Senators Carper, Warner Highlight Better Results from Federal Agencies Thanks to Landmark Law
WASHINGTON – Today, Homeland Security and Governmental Affairs Chairman Tom Carper (D-Del.) and Task Force on Government Performance Chairman Mark Warner (D-Va.) highlighted improved performance practices and taxpayer savings realized due in part to performance management reviews put into place by the Government Performance and Results Modernization Act (GPRMA). The results were outlined in the Government Accountability Office (GAO) report, Managing for Results – Agencies Can Enhance Data-Driven Performance Reviews By Exploring Ways to Involve Relevant Agencies in Achieving Goals, which reviewed agencies’ implementation of GPRMA and identified the impact of the quarterly performance reviews have had on the Department of Energy, Department of Treasury and the Small Business Administration. GPRMA, introduced by Sens. Carper, Warner and former Sen. Daniel Akaka (D-Hawaii) in 2010, requires agency leaders to conduct quarterly performance reviews in an effort to improve performance management across the federal government. The annual GAO report released today is also a GPRMA requirement.

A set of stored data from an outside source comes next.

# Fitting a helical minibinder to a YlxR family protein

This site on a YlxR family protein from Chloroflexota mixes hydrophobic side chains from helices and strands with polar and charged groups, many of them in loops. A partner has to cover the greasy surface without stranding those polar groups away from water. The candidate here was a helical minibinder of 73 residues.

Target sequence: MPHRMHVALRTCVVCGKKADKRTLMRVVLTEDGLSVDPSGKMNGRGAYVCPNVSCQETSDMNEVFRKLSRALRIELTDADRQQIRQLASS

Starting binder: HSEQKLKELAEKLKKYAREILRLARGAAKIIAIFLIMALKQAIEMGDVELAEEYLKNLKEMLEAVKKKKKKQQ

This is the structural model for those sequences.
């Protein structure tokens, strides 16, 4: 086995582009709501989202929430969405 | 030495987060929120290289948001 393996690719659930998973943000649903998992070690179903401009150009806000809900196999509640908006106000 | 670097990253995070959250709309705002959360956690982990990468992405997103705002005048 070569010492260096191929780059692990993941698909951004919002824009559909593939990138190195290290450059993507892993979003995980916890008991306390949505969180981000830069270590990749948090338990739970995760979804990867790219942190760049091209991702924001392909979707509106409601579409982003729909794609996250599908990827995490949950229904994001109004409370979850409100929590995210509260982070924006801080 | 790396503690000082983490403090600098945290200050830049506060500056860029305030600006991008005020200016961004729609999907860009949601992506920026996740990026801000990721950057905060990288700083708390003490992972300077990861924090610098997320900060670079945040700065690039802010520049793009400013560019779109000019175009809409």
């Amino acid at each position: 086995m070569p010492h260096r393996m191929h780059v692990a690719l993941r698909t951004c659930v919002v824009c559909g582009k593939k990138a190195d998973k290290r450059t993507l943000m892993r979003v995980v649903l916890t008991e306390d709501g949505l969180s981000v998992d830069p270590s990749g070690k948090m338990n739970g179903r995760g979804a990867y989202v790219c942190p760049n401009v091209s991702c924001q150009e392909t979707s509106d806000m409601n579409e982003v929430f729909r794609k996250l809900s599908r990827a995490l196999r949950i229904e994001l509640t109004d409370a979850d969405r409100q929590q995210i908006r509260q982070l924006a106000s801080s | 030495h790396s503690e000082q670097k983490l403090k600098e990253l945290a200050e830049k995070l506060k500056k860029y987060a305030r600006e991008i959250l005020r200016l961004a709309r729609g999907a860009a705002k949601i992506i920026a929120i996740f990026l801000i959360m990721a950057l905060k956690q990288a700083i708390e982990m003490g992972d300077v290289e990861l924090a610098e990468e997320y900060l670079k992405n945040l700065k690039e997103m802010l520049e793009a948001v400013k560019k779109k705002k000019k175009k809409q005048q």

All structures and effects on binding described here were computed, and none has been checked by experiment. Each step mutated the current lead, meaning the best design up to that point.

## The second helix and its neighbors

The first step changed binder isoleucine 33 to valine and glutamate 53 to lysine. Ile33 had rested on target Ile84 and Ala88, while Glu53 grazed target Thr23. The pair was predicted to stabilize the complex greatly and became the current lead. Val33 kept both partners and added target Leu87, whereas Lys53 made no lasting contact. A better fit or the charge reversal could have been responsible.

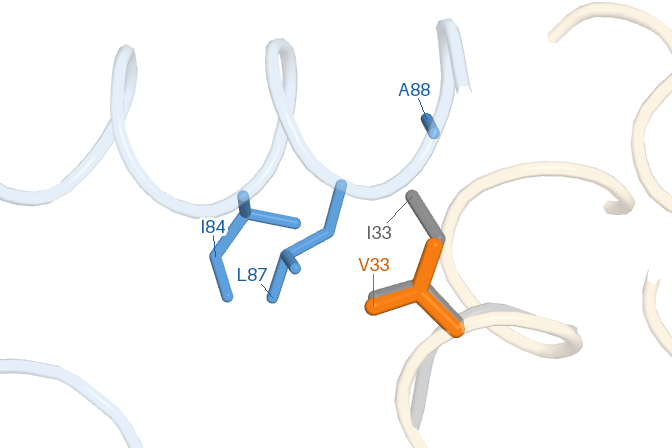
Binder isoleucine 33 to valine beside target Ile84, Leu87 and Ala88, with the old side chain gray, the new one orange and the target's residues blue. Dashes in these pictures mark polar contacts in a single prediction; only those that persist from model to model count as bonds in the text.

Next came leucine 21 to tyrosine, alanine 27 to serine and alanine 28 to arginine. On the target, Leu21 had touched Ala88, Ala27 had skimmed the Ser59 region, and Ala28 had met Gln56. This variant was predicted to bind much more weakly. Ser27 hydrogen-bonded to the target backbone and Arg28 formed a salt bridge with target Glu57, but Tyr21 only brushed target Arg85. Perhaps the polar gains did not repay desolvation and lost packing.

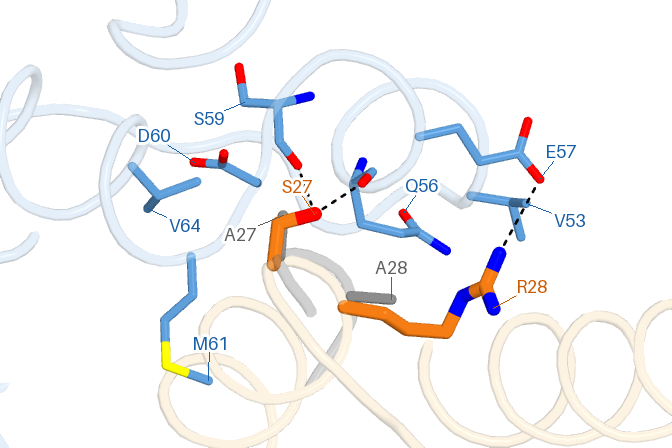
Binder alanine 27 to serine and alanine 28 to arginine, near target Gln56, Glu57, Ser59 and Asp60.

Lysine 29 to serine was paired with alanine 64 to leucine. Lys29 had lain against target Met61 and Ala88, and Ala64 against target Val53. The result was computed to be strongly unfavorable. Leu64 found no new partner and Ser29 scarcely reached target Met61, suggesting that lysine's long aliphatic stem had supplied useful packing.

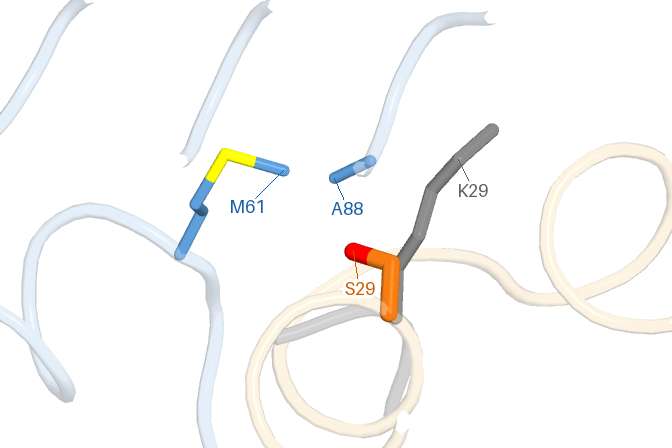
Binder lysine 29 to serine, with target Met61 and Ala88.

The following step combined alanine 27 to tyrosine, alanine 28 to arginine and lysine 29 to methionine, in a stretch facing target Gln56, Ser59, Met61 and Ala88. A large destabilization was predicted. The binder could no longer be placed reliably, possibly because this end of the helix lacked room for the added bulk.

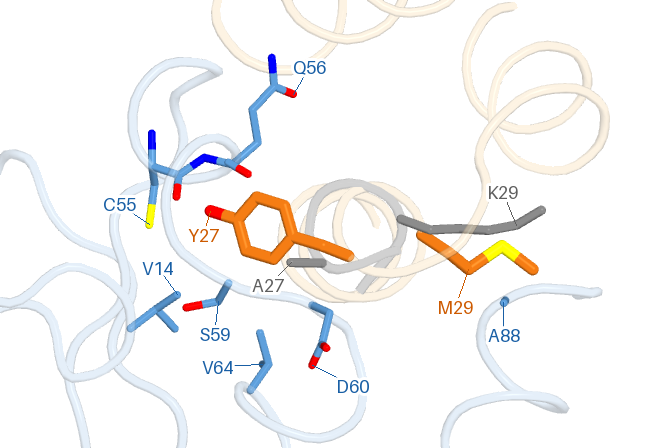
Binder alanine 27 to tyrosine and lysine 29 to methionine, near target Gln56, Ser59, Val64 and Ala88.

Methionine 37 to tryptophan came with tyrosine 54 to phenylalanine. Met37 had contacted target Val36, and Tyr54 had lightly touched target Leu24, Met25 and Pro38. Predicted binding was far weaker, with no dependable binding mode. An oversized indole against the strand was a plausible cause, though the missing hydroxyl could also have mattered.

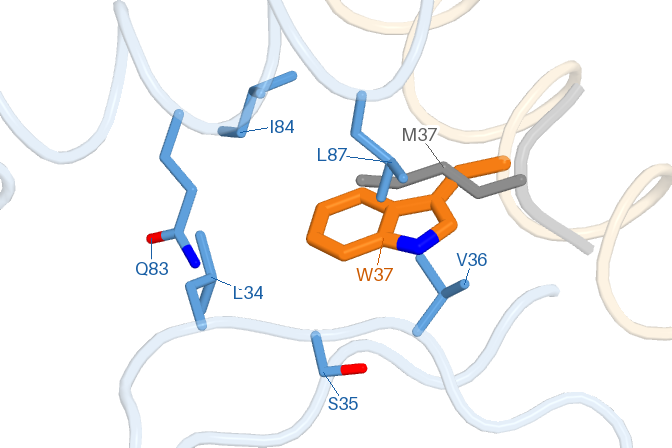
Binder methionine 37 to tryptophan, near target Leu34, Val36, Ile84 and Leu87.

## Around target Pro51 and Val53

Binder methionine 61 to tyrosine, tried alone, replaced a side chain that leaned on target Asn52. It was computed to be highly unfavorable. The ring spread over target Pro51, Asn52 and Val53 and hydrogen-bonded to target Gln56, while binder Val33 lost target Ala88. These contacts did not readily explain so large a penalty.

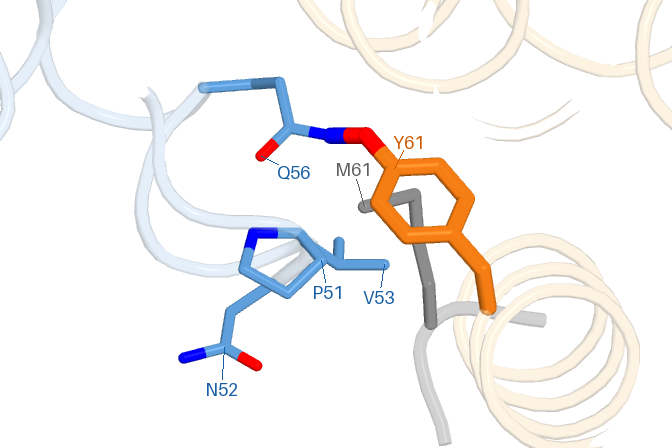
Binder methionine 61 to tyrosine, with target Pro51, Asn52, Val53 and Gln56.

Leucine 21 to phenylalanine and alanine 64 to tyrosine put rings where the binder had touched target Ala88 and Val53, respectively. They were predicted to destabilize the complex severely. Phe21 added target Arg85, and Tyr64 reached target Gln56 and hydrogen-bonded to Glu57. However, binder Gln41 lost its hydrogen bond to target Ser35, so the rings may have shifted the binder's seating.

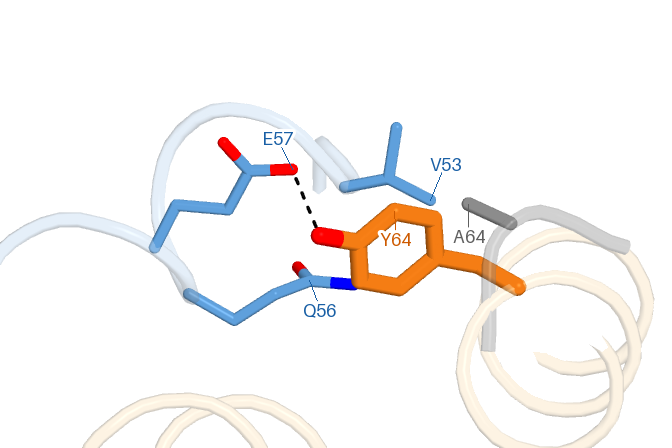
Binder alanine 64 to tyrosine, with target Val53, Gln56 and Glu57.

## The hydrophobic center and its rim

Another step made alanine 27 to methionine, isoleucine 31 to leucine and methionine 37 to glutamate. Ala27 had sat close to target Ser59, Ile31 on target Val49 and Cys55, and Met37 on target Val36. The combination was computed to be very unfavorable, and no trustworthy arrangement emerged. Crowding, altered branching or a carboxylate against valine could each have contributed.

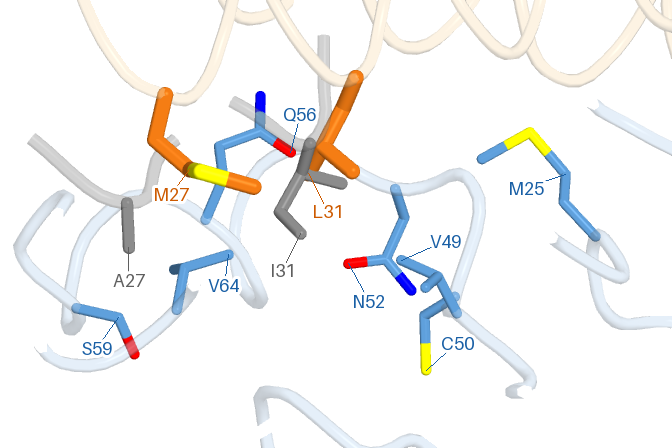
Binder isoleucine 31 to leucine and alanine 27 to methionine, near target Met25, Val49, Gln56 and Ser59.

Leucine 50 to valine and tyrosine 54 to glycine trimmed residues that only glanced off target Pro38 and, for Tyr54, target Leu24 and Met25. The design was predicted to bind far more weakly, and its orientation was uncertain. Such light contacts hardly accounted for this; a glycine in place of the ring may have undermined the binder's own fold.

In its report, GAO identified nine leading practices that agencies implemented during their performance reviews that have led to better results in performance and dollar savings. Successful practices include having agency leaders and other integral staff attend the quarterly reviews and having agencies analyze performance data. For example, the Department of Treasury credited performance reviews with decision to stop production of $1 coin for circulation, for an estimated $50 million in savings. Furthermore, GAO found that all 24 agencies surveyed are conducting performance reviews at least quarterly and about a third reported holding reviews more frequently.
To continue this progress, GAO recommends that the Office of Management and Budget work with agency leadership to identify and share best practices to help agencies find ways to include relevant external parties during performance reviews to increase the likelihood of achieving agency goals.
“Today, we face unparalleled challenges both at home and abroad that require a knowledgeable and nimble federal government that can respond effectively,” said Chairman Carper. “The American people deserve to know that every dollar they send to Washington is being used to its utmost potential, particularly given the budget situation the federal government currently faces. That’s why this law is so important. I am encouraged that agencies are making progress toward implementing this law and moving toward a management culture that demands results and serves taxpayers well. I continue to urge agencies to work together and with Office of Management and Budget to identify best practices so that all agencies can do more of what has proved effective and end practices that lead to waste and inefficiency.”
“A few years ago stacks of performance information was collecting dust across the government and today’s GAO report confirms an important shift in the way our government works. We have moved from collecting performance data to actually using it,” said Senator Mark R. Warner. “I’m glad to see that agencies are using this data to increase efficiency and find savings, and I hope, over time, cross-agency performance reviews will become common to break down government silos and duplicative efforts.”
In 2010, Senators Carper, Warner, and Akaka introduced bipartisan legislation that aimed to make government work better by requiring the federal government to set clear goals that can be measured and reported to Congress and the American people in a more transparent way. The Government Performance and Results Modernization Act (GPRMA) requires government agencies to identify overlapping federal programs and increase efforts to identify potential taxpayer savings. The bill passed the House and the Senate and was signed into law by President Obama in December 2010.